:: Exercise materials ::
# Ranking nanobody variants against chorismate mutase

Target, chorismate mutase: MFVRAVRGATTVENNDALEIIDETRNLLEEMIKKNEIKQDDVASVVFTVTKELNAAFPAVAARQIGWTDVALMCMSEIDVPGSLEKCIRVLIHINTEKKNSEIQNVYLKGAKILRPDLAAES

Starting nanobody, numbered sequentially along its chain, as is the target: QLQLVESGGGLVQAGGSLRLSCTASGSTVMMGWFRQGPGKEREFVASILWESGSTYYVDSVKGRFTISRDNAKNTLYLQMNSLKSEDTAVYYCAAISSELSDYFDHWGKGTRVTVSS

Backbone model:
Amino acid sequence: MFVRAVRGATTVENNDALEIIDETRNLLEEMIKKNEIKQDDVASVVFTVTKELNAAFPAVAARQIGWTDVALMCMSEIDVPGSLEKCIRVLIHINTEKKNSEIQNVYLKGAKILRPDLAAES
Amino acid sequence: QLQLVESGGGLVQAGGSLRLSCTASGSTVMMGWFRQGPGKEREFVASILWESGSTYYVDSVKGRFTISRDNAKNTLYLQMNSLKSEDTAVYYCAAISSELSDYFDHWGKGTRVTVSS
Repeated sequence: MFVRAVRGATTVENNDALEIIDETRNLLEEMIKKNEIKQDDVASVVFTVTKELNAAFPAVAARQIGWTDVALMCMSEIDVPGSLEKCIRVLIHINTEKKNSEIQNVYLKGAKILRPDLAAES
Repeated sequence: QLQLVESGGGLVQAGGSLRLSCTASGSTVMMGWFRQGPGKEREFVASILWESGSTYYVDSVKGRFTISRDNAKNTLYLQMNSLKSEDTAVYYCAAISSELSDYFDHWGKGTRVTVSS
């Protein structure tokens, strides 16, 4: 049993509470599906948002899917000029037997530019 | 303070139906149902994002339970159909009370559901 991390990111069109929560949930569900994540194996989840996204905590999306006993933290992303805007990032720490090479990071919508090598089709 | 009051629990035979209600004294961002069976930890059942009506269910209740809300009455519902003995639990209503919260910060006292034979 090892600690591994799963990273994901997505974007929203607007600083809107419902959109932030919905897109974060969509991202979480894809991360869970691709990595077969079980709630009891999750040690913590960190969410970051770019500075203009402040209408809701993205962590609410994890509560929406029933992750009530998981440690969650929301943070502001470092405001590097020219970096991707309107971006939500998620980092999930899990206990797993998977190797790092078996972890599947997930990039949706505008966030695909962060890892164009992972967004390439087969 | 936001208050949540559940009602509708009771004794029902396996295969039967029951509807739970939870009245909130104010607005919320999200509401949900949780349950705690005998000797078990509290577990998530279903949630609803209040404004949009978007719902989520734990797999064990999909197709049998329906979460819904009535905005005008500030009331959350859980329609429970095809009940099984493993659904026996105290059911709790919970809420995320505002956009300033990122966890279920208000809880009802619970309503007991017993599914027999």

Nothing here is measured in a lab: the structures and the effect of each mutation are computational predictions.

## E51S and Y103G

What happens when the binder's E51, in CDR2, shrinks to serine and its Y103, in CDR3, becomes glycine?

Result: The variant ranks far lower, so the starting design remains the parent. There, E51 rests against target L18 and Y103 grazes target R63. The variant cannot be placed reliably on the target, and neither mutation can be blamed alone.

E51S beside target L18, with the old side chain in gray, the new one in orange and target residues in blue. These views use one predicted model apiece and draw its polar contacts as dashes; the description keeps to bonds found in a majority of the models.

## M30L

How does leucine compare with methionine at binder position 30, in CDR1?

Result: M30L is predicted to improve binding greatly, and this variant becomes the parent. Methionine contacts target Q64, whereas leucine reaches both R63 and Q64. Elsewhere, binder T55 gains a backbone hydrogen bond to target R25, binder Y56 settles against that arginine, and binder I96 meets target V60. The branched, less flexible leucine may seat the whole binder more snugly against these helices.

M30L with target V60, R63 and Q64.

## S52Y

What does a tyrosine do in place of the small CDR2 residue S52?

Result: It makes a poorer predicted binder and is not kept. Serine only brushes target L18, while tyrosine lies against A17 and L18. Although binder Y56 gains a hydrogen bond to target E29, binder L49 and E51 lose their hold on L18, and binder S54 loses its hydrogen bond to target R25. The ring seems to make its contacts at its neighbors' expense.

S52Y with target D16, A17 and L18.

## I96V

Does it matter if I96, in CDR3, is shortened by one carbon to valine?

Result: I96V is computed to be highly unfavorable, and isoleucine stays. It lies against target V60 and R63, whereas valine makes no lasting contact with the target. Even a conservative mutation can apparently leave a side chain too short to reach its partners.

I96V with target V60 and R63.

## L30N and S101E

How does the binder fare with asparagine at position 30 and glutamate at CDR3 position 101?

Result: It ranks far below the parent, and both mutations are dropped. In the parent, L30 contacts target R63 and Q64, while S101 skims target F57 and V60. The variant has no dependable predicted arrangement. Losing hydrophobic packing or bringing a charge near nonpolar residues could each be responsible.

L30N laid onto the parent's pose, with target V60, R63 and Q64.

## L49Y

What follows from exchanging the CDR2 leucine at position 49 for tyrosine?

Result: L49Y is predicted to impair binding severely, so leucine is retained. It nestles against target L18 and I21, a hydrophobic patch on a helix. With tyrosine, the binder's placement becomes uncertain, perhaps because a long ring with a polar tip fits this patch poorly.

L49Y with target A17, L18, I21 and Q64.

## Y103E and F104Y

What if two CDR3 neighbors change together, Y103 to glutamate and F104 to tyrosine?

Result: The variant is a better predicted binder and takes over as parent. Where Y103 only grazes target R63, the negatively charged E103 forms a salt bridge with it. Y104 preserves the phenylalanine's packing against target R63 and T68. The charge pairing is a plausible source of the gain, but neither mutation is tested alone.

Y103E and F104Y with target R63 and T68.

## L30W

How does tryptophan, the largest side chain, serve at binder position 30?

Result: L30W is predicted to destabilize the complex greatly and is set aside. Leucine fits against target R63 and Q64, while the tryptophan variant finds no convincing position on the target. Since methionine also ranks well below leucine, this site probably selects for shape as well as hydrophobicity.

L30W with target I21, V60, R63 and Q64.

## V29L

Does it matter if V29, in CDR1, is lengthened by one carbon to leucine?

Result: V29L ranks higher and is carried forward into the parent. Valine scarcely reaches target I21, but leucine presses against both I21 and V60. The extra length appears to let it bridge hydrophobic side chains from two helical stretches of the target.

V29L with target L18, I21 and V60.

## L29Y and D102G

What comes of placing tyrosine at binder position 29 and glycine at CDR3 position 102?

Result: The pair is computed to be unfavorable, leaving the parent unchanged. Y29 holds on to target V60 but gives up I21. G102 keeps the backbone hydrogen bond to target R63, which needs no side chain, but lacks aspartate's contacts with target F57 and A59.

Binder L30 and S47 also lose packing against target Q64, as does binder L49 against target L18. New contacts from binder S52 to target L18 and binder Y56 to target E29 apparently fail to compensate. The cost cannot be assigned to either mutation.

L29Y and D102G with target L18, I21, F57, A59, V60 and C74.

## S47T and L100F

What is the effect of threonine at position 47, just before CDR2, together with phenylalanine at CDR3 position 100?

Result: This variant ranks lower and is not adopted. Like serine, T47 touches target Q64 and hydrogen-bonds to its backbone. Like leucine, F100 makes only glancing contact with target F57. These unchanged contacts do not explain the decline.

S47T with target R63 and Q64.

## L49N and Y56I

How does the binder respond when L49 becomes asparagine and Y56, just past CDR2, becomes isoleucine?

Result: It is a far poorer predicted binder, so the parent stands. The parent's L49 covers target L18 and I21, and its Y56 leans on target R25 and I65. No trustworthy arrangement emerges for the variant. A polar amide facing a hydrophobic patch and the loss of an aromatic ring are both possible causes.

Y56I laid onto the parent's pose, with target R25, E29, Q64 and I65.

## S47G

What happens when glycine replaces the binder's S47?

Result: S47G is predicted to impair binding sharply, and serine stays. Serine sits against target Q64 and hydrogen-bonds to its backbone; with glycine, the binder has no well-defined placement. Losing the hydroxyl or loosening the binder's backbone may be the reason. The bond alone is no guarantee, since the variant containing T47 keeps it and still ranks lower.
:::
:: Exercise materials ::
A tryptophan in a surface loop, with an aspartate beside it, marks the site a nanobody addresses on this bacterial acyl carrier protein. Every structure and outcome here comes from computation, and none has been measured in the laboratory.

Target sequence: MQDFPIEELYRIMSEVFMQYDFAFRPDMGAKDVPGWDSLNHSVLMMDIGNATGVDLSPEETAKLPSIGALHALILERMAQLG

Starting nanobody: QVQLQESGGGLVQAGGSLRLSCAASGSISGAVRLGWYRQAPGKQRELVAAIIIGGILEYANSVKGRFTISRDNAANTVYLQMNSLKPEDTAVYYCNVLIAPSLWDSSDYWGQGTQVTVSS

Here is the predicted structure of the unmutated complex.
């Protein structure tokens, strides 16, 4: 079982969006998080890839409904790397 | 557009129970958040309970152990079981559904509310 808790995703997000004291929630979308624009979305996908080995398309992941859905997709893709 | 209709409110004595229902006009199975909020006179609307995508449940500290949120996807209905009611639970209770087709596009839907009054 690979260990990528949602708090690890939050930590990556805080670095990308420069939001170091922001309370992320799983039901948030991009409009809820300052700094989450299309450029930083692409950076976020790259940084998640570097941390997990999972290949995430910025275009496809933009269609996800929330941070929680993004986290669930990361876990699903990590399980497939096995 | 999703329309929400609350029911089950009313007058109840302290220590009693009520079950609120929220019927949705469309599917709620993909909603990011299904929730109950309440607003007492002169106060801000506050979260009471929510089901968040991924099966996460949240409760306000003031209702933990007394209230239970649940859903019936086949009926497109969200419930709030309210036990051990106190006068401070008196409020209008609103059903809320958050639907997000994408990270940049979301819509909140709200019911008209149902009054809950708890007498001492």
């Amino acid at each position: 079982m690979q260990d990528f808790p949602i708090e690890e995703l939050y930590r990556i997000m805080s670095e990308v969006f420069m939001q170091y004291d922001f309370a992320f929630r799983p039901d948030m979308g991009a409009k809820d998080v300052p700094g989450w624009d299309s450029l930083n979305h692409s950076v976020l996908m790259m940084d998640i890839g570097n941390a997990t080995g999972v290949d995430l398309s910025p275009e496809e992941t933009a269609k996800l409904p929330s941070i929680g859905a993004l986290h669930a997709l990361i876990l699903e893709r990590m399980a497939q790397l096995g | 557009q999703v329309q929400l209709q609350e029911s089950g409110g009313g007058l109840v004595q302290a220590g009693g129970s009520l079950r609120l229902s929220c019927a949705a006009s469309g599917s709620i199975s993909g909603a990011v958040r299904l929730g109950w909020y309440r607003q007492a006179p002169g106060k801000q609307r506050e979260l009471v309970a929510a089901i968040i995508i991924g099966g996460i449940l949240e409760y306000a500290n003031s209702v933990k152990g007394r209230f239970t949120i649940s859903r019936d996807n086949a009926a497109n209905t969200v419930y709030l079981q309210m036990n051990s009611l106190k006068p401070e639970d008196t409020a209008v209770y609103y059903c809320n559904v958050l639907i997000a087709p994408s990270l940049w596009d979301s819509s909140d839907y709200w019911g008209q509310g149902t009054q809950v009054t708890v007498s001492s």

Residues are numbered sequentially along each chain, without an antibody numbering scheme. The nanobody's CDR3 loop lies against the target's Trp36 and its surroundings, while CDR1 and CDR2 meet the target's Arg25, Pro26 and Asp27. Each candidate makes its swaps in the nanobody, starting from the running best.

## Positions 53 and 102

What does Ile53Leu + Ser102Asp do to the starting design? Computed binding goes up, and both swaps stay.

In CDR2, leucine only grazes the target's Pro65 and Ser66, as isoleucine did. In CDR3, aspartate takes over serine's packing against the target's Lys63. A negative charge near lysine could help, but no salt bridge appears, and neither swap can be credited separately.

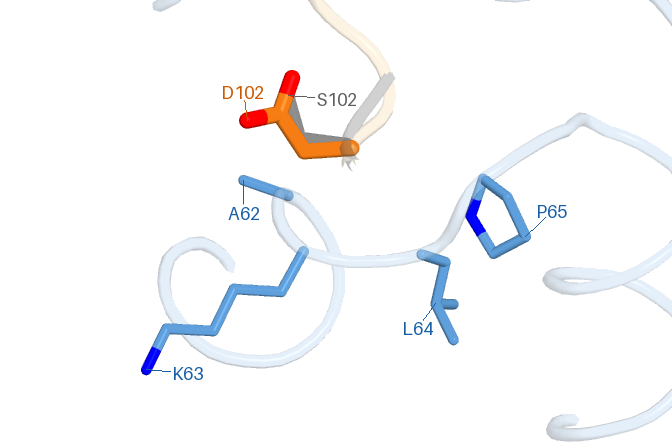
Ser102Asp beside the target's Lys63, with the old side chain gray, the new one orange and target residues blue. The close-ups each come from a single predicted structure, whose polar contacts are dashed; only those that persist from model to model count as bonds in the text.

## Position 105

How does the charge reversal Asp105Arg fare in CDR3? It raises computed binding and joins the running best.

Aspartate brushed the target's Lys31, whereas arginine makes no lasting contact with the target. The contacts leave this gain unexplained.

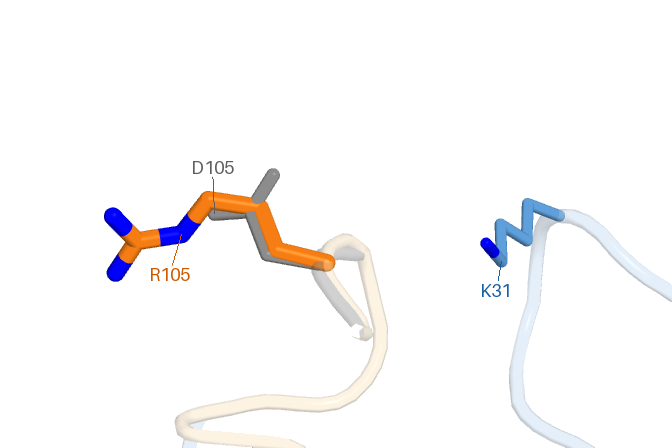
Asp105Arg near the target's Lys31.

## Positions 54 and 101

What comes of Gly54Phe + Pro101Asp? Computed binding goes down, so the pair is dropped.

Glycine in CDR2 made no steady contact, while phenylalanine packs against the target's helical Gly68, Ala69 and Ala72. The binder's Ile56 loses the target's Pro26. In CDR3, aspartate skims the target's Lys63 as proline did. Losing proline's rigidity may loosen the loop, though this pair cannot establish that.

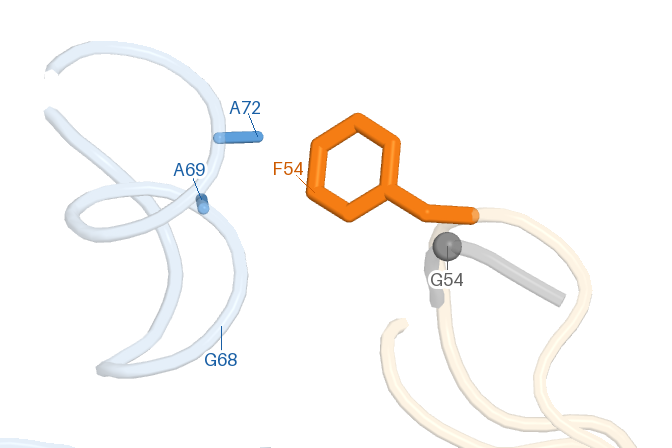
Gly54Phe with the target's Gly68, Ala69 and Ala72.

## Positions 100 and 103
:::
What you are asked to do>
Starting at the line that has "## E51S and Y103G" and ending at the line that has "How does leucine", please write out the lines above exactly, leaving out all others.

Your response>
## E51S and Y103G

What happens when the binder's E51, in CDR2, shrinks to serine and its Y103, in CDR3, becomes glycine?

Result: The variant ranks far lower, so the starting design remains the parent. There, E51 rests against target L18 and Y103 grazes target R63. The variant cannot be placed reliably on the target, and neither mutation can be blamed alone.

E51S beside target L18, with the old side chain in gray, the new one in orange and target residues in blue. These views use one predicted model apiece and draw its polar contacts as dashes; the description keeps to bonds found in a majority of the models.

## M30L

How does leucine compare with methionine at binder position 30, in CDR1?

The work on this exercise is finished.